The Jewish refugee community here is very much concerned over an announcement by the U.S. Consul General that his staff is too small to handle the thousands of applications for visas.

Up to the present no regular quota visas have been granted. A few persons with parents or husbands or wives in the United States have received “preferential” quota visas and some others non-quota visas, but persons desirous of entering the United States, but who do not have first degree relatives there are helpless.

To emphasize their plight and bring it to the attention of the outside world, the Council of Refugee Organizations in Shanghai has printed leaflets in various languages explaining the situation of the refugees here and appealing for assistance and permanent havens. Every letter sent abroad by a member of the refugee community will include a leaflet in the language of the country of destination.

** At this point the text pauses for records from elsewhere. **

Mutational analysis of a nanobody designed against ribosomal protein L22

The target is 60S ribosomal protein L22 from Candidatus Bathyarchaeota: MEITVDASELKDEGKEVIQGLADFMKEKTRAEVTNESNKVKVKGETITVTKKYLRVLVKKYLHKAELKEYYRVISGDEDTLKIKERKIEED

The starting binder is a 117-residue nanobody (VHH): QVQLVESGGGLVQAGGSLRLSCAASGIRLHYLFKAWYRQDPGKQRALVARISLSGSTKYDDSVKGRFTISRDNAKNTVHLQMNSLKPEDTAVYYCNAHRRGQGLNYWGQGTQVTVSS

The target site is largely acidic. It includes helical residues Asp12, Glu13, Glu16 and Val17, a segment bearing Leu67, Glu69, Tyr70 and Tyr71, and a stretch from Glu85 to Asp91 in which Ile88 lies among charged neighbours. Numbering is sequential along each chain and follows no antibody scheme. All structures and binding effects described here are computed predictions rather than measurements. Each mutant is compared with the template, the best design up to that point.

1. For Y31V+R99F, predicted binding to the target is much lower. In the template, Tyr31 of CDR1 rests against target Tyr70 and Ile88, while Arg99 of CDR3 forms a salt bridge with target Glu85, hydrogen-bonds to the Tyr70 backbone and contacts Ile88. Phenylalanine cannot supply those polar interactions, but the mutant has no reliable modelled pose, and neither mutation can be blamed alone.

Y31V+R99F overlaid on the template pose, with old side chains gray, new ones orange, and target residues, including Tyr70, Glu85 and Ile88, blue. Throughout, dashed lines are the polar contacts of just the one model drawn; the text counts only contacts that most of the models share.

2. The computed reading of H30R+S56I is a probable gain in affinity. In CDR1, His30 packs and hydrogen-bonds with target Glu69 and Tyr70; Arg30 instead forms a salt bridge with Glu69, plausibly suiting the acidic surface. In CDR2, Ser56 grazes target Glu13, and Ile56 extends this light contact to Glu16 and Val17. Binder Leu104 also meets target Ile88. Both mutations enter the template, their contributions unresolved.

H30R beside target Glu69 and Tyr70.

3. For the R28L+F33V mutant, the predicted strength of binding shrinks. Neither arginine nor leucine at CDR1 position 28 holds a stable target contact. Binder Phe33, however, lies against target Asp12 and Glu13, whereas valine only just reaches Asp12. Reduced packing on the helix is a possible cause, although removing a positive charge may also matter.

The Council, at an emergency meeting, also voted to send cablegrams appealing for aid to President Truman, Mrs. Eleanor Roosevelt and Sir Herbert Emerson, chairman of the Intergovernmental Refugee Committee.

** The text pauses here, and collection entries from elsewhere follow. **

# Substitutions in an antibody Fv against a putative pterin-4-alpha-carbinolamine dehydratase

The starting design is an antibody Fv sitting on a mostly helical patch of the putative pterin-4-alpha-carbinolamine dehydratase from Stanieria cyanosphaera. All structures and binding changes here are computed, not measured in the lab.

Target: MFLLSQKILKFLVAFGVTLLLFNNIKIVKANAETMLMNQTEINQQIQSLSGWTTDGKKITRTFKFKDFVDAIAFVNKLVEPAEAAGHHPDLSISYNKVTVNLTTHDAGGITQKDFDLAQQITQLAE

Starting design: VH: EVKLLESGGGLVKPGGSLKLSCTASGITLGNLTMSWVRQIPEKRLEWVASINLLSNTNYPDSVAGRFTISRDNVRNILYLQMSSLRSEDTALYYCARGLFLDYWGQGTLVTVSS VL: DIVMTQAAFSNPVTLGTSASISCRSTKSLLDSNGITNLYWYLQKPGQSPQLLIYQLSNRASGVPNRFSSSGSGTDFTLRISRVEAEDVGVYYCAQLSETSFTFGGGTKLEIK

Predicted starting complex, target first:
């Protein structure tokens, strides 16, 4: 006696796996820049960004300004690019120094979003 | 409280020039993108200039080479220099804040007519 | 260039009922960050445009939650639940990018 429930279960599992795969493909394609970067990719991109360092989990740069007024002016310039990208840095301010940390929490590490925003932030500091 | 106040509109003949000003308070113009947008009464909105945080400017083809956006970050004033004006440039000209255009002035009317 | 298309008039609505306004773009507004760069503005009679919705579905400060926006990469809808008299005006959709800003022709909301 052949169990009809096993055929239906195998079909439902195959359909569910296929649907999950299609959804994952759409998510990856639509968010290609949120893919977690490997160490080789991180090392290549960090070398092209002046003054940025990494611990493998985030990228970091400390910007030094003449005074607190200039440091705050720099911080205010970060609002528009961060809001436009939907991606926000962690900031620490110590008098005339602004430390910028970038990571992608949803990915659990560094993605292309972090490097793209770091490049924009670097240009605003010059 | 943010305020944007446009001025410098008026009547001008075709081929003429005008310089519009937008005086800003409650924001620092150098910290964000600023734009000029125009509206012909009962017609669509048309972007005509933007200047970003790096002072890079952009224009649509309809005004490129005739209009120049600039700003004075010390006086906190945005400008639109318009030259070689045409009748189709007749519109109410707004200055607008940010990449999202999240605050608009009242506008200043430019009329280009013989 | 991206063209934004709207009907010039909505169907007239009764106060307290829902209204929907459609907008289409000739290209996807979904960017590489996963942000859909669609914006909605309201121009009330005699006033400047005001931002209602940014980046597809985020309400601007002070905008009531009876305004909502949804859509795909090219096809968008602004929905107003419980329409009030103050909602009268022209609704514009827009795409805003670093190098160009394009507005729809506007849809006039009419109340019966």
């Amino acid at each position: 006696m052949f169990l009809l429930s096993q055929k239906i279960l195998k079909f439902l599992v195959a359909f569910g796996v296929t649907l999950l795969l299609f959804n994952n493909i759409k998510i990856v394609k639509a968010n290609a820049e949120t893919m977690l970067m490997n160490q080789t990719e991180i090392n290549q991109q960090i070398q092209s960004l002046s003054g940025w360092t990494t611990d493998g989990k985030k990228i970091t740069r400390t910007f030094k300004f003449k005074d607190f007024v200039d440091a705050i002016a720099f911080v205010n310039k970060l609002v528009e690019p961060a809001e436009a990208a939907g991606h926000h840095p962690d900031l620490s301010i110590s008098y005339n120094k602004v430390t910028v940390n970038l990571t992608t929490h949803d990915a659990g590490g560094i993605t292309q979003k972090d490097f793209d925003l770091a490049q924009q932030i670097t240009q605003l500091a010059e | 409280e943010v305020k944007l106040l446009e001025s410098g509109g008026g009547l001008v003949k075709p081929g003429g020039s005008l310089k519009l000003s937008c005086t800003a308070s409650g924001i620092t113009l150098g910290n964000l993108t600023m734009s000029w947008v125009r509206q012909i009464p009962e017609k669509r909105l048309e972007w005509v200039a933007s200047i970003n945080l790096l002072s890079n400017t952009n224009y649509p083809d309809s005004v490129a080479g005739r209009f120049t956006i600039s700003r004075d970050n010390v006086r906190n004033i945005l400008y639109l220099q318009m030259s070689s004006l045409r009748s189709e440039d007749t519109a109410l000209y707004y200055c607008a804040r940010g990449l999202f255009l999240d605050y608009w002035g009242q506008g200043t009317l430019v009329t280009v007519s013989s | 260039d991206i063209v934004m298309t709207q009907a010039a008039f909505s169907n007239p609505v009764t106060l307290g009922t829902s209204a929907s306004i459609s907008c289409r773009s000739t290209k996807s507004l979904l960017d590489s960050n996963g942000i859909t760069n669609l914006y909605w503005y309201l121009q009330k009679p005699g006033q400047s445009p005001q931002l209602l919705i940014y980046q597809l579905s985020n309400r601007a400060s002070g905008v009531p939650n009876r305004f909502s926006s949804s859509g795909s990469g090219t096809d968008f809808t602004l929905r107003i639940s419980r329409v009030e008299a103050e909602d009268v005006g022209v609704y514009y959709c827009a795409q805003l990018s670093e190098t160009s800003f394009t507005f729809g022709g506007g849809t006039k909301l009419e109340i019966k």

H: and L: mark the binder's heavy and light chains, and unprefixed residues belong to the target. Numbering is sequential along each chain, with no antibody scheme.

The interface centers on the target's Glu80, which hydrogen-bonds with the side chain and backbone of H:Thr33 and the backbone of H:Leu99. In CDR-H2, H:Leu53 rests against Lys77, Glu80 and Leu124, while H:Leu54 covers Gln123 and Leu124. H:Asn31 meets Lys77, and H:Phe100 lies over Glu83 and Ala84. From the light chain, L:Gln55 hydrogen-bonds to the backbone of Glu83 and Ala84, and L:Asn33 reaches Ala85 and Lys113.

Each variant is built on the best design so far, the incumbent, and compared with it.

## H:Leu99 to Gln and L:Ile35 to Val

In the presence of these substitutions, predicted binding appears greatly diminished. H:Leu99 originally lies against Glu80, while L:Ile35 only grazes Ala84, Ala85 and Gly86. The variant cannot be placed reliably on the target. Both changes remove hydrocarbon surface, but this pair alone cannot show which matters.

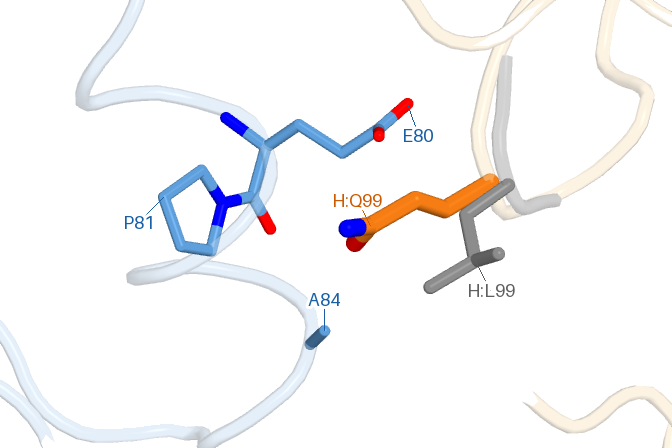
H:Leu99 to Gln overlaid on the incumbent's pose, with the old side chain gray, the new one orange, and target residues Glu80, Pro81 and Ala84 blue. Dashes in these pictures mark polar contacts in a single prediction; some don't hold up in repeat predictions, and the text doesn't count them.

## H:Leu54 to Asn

Many of the refugees have criticized the Council for what they charge is its failure to properly publicize their situation. They say that while the attention of the world is focused on the problem of the displaced Jews in Europe, those in Shanghai have been virtually forgotten.

The Council consists of representatives of the Jewish Communal Association, the Association of Refugees from Germany, the Austrian Residents Association, the Zionists, the Agudas Israel, the Protestant and Catholic Associations and other smaller groups.